Evidence 4. The types of decisions
Information, actor and conflicts spread over various decision levels.
These are three:
The operational level deals with the real management of any air
traffic action, and decisions are made in real–time on an emergency
basis.
The managerial level deals with all the technical changes that may
occur during a revision of ATM procedures, such as the introduction
of new technologies, protocols etc. The changes are usually planned
and are based on an in depth technical and specialized knowledge
shared in national and multinational projects.
The strategic practices deal with the adoption of policies, norms and
regulations at national and international levels.
The analysis of the decision processes allows us to understand how the
infrastructural change spread all over the system by focusing on all the
elements that compose the organization itself (human, non–human,
environment and context).
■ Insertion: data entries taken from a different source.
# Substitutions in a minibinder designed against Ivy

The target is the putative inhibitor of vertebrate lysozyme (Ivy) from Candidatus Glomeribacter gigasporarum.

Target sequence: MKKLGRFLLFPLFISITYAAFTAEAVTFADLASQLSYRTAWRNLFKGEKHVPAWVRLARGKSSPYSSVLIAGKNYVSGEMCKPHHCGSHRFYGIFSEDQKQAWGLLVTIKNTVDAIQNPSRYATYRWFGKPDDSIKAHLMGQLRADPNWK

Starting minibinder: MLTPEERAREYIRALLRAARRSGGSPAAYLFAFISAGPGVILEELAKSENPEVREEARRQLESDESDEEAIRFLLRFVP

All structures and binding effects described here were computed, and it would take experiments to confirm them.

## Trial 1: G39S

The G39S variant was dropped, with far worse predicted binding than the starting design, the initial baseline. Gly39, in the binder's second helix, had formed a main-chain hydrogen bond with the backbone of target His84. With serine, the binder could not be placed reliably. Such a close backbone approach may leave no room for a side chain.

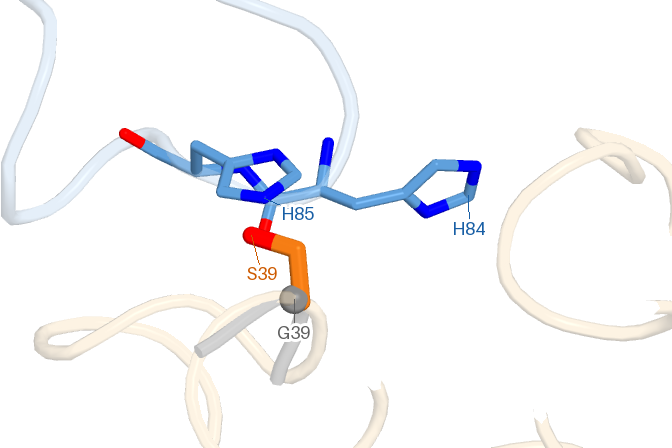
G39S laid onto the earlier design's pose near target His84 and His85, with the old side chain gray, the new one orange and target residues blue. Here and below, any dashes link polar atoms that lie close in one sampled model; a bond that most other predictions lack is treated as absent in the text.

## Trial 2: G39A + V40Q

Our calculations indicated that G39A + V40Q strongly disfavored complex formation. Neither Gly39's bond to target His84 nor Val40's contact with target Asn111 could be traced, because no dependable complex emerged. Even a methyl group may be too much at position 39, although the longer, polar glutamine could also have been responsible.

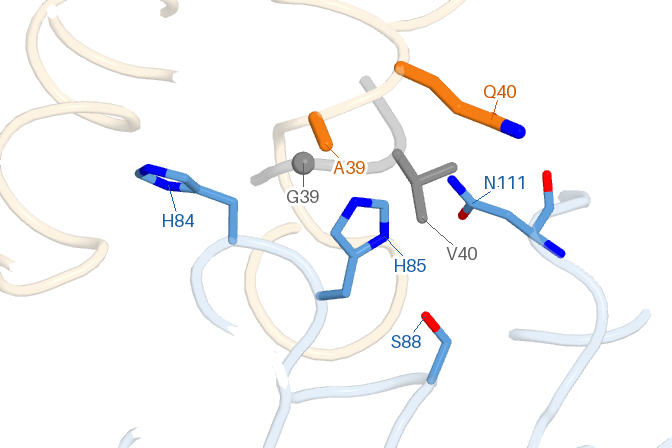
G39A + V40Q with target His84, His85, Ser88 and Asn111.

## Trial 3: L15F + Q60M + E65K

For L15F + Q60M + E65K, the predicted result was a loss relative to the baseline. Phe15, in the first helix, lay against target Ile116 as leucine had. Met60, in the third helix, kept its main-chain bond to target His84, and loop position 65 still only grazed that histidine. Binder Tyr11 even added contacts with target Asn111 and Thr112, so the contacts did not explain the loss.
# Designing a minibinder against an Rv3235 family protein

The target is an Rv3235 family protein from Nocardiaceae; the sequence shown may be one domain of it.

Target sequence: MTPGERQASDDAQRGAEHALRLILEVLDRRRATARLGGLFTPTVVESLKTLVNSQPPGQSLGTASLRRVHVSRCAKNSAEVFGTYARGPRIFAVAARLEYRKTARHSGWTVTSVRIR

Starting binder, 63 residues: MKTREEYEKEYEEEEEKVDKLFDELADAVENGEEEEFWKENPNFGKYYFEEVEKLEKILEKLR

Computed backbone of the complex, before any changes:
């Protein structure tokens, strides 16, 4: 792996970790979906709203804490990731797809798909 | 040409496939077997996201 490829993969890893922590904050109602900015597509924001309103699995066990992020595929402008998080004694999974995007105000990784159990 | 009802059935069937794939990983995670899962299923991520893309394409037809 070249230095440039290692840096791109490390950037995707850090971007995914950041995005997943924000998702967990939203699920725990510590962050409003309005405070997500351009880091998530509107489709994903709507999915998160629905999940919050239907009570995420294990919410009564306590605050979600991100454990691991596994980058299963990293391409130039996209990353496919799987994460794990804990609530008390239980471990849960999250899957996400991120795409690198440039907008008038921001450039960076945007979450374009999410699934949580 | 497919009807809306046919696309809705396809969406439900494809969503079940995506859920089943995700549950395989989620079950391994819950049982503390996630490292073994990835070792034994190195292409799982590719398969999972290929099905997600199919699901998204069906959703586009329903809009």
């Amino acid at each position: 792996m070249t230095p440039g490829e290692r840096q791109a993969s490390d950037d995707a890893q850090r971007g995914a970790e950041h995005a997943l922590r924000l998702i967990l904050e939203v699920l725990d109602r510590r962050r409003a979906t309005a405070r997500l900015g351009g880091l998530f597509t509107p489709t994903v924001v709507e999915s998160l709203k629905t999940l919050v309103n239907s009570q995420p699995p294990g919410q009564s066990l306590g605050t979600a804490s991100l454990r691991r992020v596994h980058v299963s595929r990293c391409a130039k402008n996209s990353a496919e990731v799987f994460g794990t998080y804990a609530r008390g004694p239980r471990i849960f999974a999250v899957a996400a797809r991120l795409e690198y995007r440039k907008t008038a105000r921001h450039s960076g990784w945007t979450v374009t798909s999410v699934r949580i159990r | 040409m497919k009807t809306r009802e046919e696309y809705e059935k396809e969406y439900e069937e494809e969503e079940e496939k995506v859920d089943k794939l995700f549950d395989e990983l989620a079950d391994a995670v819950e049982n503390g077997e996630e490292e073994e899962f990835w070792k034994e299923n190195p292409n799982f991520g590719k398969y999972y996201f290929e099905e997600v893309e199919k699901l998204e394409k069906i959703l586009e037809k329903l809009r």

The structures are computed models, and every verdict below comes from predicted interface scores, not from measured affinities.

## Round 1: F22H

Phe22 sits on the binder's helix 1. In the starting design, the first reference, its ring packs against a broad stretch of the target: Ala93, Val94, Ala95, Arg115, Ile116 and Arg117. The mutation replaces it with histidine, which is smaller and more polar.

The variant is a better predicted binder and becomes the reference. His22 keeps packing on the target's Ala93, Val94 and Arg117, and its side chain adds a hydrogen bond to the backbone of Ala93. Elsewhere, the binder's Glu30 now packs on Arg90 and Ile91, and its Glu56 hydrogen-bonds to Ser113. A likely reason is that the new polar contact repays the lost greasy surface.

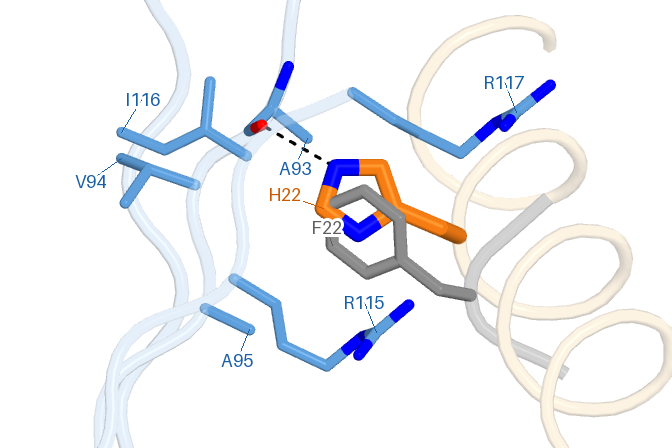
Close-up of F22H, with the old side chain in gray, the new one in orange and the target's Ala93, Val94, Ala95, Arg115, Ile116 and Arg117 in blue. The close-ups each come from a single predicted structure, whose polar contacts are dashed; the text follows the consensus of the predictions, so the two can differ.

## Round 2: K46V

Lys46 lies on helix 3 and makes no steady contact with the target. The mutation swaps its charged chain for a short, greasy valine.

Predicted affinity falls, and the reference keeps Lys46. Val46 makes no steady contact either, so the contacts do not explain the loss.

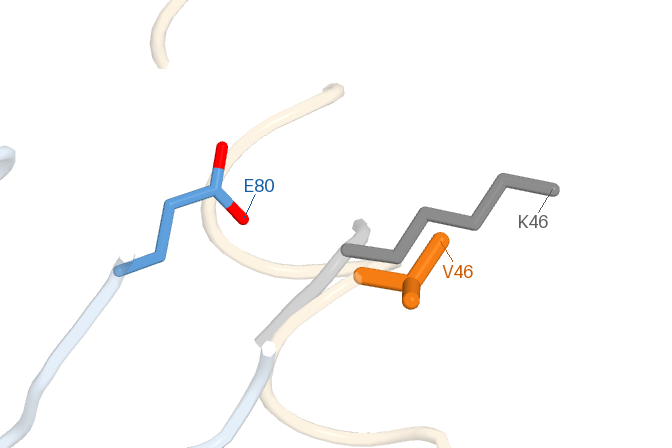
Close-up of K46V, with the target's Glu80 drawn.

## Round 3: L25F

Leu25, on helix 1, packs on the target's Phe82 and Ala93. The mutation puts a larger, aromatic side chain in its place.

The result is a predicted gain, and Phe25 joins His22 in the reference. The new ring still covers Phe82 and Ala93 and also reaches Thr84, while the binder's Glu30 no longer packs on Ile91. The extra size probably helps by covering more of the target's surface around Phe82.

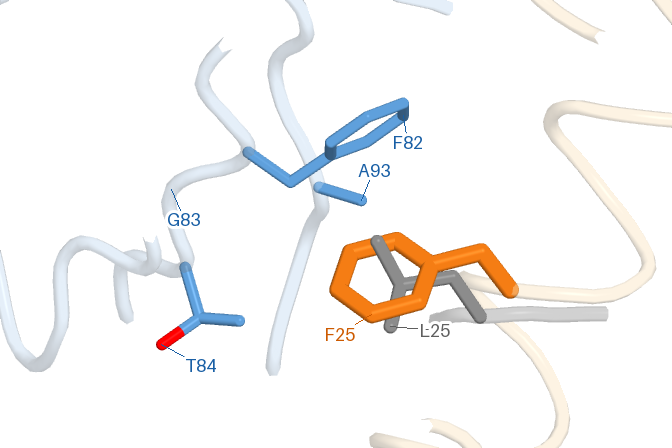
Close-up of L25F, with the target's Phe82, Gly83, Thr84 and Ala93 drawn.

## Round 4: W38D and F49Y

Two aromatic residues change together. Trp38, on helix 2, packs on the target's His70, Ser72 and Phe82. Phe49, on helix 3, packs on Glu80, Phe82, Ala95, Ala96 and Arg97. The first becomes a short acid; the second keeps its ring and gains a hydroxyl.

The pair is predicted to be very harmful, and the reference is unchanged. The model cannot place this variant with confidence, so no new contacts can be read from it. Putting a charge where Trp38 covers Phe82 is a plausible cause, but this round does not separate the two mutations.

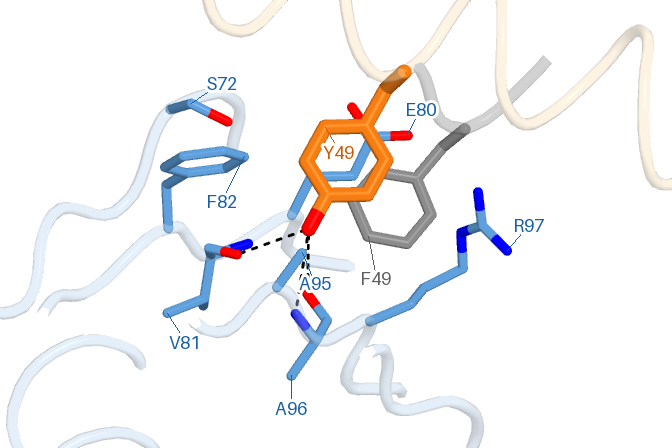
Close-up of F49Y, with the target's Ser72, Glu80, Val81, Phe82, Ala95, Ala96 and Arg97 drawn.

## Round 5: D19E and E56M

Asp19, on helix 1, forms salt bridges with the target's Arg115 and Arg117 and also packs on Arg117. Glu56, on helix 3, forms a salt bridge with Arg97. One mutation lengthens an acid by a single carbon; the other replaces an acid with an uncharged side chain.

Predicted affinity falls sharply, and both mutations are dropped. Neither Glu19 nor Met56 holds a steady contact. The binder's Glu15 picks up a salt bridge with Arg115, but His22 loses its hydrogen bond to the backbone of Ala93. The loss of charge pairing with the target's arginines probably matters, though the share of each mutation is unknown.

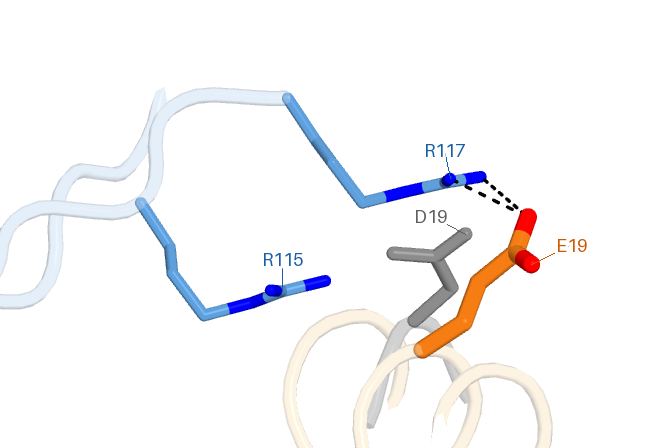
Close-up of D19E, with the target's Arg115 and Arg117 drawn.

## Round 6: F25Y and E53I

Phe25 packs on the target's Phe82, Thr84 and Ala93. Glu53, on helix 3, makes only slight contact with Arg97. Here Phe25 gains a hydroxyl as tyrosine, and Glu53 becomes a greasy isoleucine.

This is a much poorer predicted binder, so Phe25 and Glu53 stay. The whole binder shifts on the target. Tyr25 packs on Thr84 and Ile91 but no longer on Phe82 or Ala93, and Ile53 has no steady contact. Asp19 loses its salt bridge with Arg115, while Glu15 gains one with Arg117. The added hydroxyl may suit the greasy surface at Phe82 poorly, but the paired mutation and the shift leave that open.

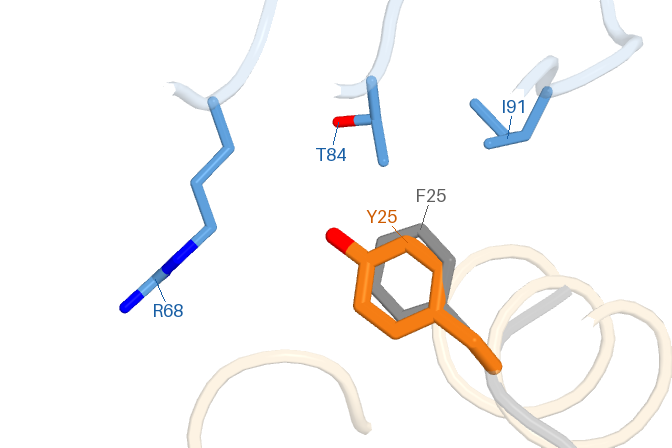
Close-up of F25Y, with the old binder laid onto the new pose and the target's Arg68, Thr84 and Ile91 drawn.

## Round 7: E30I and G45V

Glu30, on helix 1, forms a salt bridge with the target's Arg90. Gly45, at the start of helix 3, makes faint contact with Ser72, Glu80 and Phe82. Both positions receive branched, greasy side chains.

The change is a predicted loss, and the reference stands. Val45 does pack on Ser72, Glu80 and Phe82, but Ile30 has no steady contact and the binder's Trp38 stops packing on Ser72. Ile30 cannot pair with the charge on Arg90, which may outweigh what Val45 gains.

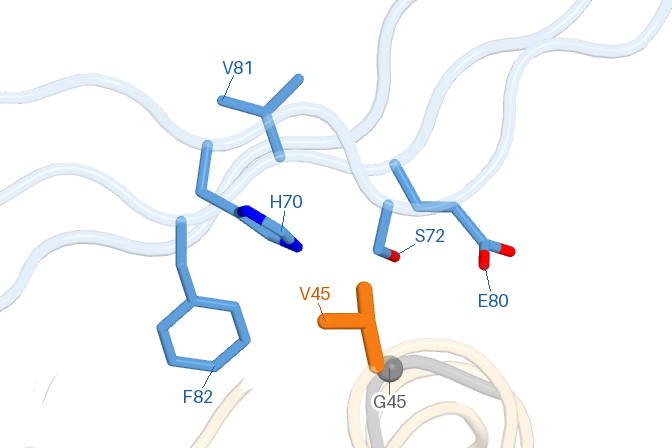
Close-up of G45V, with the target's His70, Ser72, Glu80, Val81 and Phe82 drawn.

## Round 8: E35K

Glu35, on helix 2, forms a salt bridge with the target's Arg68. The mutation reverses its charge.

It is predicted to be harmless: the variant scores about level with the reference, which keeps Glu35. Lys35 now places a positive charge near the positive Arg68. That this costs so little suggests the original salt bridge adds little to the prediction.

Furthermore, the analysis of the decision process
allows reconstructing the role of different elements, object and actors in
shaping the trajectory of the planned change.
Findings and future work
The adoption of a sociotechnical approach has two main implications in
terms of organizational change and decision process analysis. First, this
approach allow us to understand the organizational change focusing on all
the elements that compose the organization itself (human, non–human,
environment and context). Second, the decision process could be analysed
as a process by reconstructing the different trajectories among different
elements, object and actors and focusing on the relationships among these
elements (Star and Griesemer, 1989).
In particular, the analysis of the case study allowed us to identify that
changes of an infrastructure are highly intertwined with decision processes.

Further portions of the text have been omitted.